1950年兵庫県出身。72年に立命館大学法学部を卒業後、父親が経営していた書籍取次店のキクヤ図書販売に入社。76年にジュンク堂書店を設立し、社長に就任。現在、大型店舗を中心に鹿児島から盛岡まで全国で27店舗を展開している。

 100坪の店を3倍の広さにすれば、それでいいと思っていた。それだけの広さがあれば、神戸の書店には置いていない、医学や法律、建築、理工書さらに宗教、哲学などの専門書が置けるスペースが充分にあるのに、そちらまで頭が回らなかったのである。

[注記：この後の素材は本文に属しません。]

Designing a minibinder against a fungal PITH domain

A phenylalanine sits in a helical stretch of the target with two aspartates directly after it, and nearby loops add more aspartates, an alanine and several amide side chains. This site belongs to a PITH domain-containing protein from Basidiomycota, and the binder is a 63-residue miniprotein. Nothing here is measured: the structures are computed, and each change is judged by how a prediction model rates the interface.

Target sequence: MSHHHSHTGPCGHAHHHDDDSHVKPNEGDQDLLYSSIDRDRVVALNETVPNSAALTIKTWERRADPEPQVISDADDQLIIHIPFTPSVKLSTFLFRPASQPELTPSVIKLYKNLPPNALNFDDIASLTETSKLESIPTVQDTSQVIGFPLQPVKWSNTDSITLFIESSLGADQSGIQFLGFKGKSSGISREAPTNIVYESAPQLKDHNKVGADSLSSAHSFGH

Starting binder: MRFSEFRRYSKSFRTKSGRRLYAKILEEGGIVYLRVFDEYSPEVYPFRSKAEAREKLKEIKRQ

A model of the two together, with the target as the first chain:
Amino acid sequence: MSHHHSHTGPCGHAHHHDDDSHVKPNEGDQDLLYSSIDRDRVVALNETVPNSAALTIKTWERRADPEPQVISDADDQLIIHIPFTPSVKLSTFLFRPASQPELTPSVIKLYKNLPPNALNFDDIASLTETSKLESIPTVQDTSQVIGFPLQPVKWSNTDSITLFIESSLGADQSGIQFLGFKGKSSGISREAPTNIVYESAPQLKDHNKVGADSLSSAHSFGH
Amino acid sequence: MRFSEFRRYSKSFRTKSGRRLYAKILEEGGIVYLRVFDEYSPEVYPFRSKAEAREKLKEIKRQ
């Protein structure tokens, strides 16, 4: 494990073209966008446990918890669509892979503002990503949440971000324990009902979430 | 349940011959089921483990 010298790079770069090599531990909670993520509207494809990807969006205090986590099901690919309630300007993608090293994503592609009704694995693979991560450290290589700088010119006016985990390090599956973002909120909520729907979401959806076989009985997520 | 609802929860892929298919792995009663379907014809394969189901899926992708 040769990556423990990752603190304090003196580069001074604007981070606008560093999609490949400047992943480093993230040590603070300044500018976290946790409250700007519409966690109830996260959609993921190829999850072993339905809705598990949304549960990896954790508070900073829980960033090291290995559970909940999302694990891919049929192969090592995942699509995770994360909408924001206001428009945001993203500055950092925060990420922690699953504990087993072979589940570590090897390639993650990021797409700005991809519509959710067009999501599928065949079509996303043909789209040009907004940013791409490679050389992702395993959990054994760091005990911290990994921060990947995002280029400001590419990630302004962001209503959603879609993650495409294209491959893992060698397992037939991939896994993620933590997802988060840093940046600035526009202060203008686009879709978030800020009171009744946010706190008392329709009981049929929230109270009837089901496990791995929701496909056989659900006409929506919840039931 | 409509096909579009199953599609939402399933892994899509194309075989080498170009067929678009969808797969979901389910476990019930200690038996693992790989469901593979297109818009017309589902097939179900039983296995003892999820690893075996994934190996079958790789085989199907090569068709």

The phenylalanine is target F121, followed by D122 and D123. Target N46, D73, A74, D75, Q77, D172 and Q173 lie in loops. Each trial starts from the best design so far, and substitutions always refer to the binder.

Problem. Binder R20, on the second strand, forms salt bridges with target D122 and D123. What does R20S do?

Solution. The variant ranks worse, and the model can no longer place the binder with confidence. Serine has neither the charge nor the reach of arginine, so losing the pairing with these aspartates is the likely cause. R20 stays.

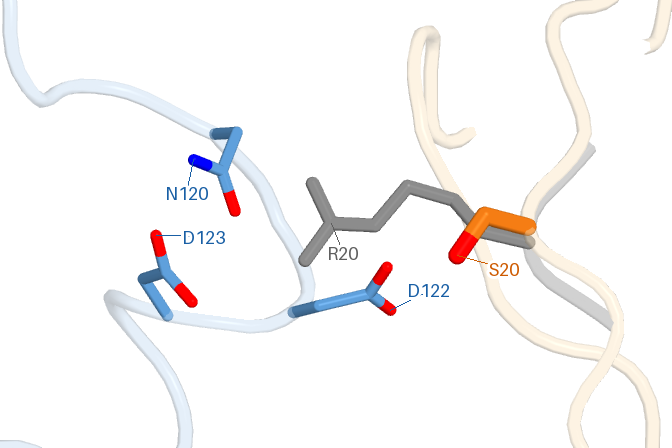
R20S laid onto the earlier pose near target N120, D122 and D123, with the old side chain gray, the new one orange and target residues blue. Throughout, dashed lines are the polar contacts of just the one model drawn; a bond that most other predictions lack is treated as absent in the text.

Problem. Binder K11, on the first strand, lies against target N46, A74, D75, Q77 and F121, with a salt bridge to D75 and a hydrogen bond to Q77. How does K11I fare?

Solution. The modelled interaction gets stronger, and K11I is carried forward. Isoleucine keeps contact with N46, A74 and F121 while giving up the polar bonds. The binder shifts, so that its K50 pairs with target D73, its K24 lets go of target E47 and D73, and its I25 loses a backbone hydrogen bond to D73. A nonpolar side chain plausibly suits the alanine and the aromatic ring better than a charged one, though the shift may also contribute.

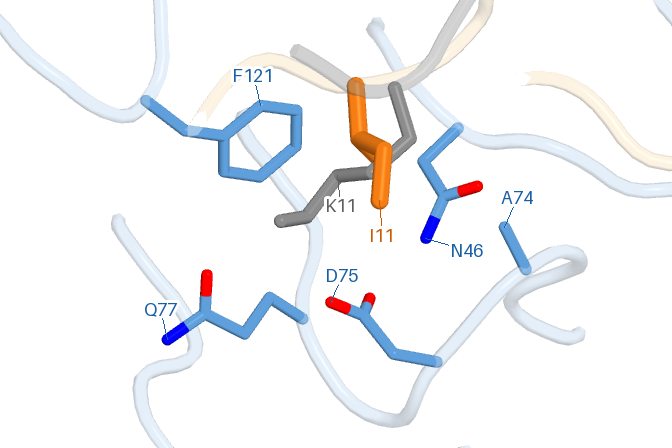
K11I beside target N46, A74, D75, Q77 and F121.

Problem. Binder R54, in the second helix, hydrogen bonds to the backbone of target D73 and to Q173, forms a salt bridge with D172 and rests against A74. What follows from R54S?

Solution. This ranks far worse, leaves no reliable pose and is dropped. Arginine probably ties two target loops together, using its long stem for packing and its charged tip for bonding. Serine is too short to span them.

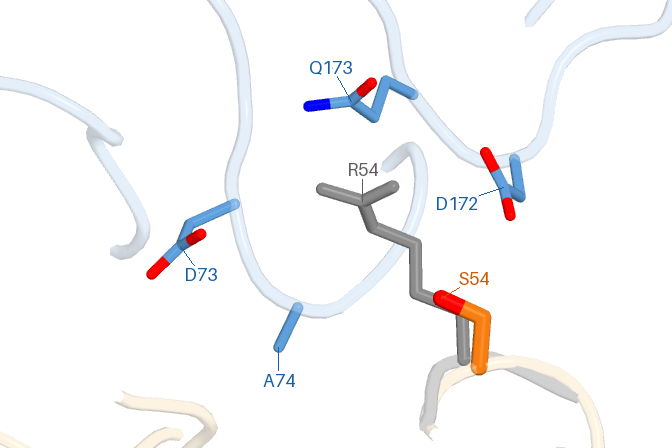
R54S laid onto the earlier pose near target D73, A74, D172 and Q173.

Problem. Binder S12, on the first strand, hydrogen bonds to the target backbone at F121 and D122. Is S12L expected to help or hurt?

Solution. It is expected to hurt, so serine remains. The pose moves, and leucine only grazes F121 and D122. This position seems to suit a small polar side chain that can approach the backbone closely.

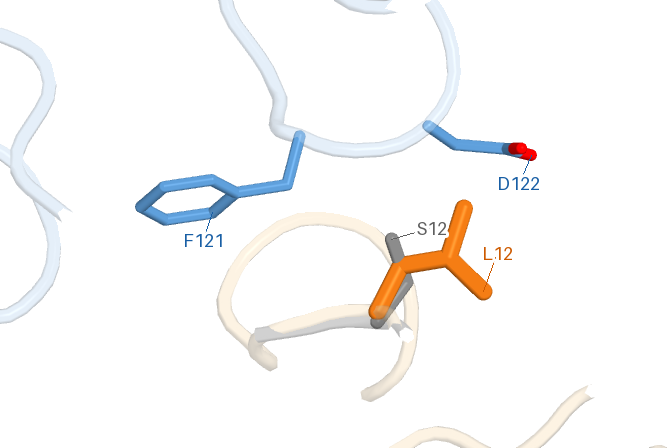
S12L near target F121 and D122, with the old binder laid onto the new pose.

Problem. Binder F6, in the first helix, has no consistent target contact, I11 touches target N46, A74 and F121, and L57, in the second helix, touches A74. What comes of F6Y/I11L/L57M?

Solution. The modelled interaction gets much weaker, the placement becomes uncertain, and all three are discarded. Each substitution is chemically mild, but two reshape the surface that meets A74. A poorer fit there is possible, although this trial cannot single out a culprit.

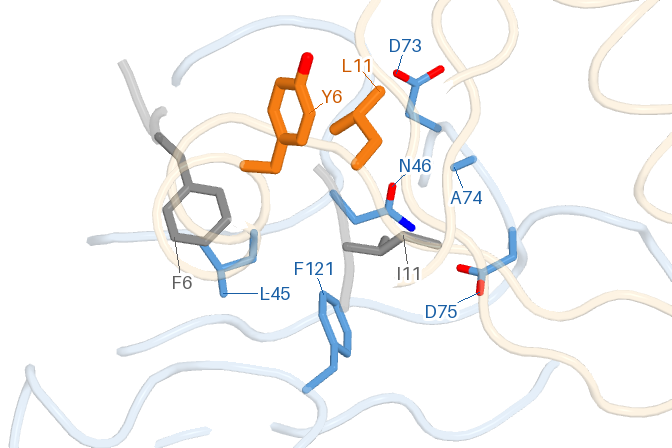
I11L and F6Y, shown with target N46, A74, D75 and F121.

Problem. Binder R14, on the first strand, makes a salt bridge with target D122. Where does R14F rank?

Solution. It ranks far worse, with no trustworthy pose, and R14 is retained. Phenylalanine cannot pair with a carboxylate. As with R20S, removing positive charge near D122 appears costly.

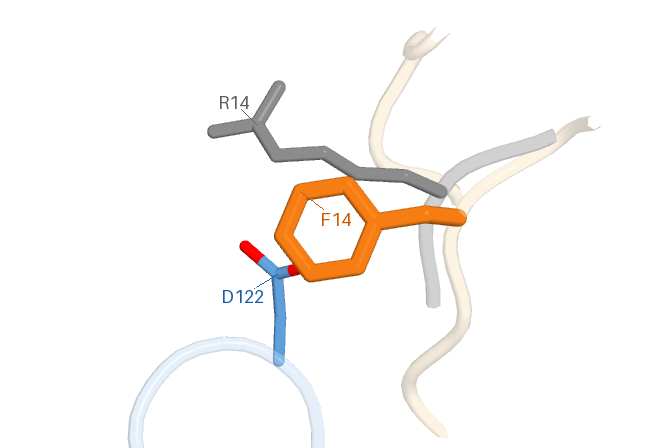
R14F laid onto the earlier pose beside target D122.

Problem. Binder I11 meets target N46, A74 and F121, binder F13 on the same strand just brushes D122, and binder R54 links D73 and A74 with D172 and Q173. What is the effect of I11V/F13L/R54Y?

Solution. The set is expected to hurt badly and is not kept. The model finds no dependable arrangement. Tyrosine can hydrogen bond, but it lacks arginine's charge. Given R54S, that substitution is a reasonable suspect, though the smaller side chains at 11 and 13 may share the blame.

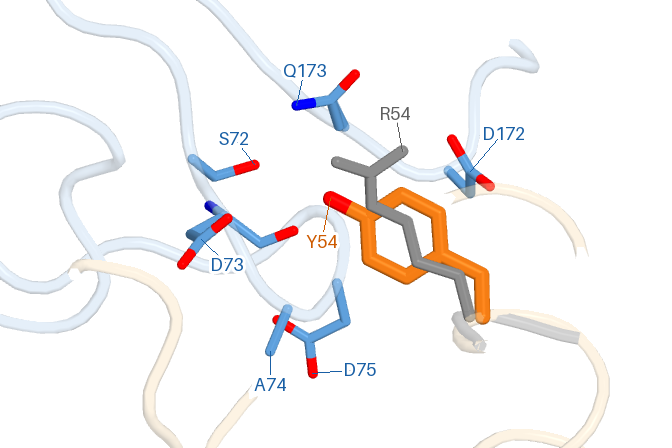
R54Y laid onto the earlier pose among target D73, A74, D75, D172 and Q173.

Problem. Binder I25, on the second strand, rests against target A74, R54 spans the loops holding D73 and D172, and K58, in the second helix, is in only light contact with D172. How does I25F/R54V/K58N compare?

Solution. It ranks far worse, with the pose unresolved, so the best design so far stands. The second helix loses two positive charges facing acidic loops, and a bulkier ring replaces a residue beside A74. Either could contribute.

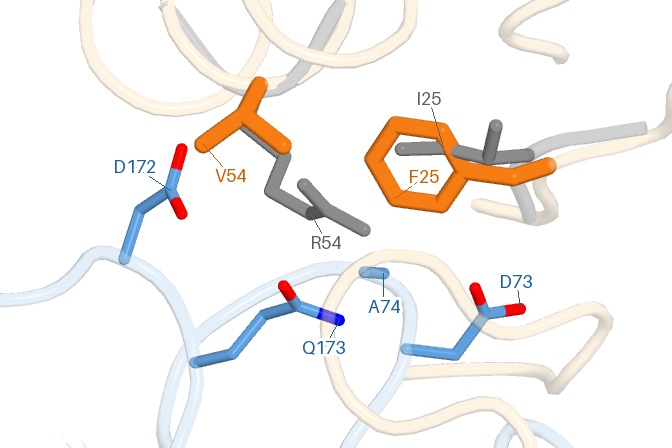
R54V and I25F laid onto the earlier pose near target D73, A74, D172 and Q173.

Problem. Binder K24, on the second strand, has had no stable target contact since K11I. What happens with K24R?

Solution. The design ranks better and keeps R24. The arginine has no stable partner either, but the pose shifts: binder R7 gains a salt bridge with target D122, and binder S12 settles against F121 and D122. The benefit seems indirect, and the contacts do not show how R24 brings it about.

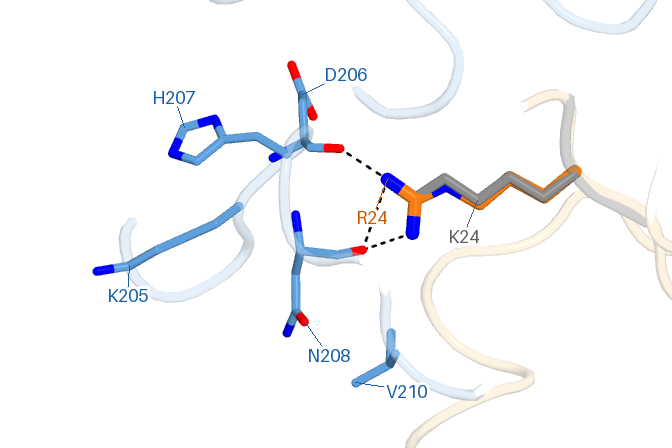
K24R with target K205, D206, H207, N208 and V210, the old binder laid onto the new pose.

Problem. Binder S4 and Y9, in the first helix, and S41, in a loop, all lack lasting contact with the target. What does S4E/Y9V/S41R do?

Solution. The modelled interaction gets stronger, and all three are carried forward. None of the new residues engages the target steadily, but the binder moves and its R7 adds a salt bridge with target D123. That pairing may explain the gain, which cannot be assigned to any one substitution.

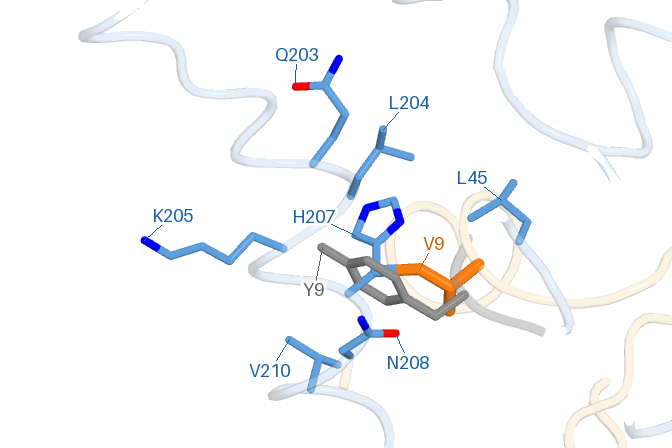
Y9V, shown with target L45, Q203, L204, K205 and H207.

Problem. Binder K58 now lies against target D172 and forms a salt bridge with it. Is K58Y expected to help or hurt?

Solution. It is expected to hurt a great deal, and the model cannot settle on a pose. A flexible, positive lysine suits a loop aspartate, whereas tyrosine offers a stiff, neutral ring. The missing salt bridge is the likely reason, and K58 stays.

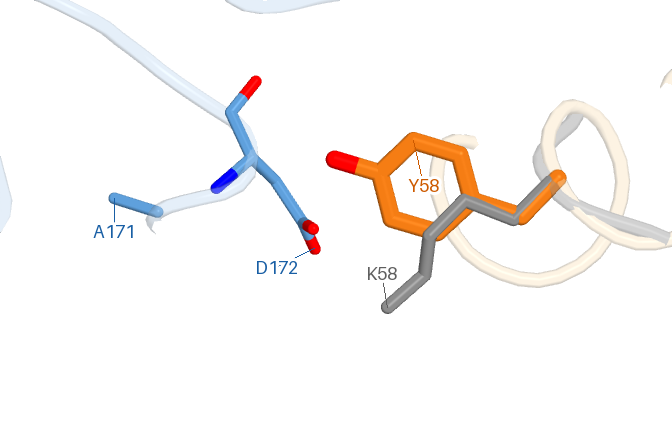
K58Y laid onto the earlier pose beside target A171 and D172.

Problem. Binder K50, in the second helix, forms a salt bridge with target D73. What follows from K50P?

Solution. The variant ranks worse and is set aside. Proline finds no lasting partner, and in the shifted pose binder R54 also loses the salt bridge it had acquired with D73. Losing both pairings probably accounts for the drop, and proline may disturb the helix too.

 とにかく店は開店した。店の入り口には、当時人気のあった「週刊プレイボーイ」や「月刊明星」をそれぞれ300冊ずつ、ドーンと積み上げた。

 それには理由がある。「キクヤ」が雑誌を卸している得意先の小書店があった。神戸の新開地にあり、立地がいいので、店舗が小さいわりに週刊誌の売れ行きがよく、週に200~300冊売れる。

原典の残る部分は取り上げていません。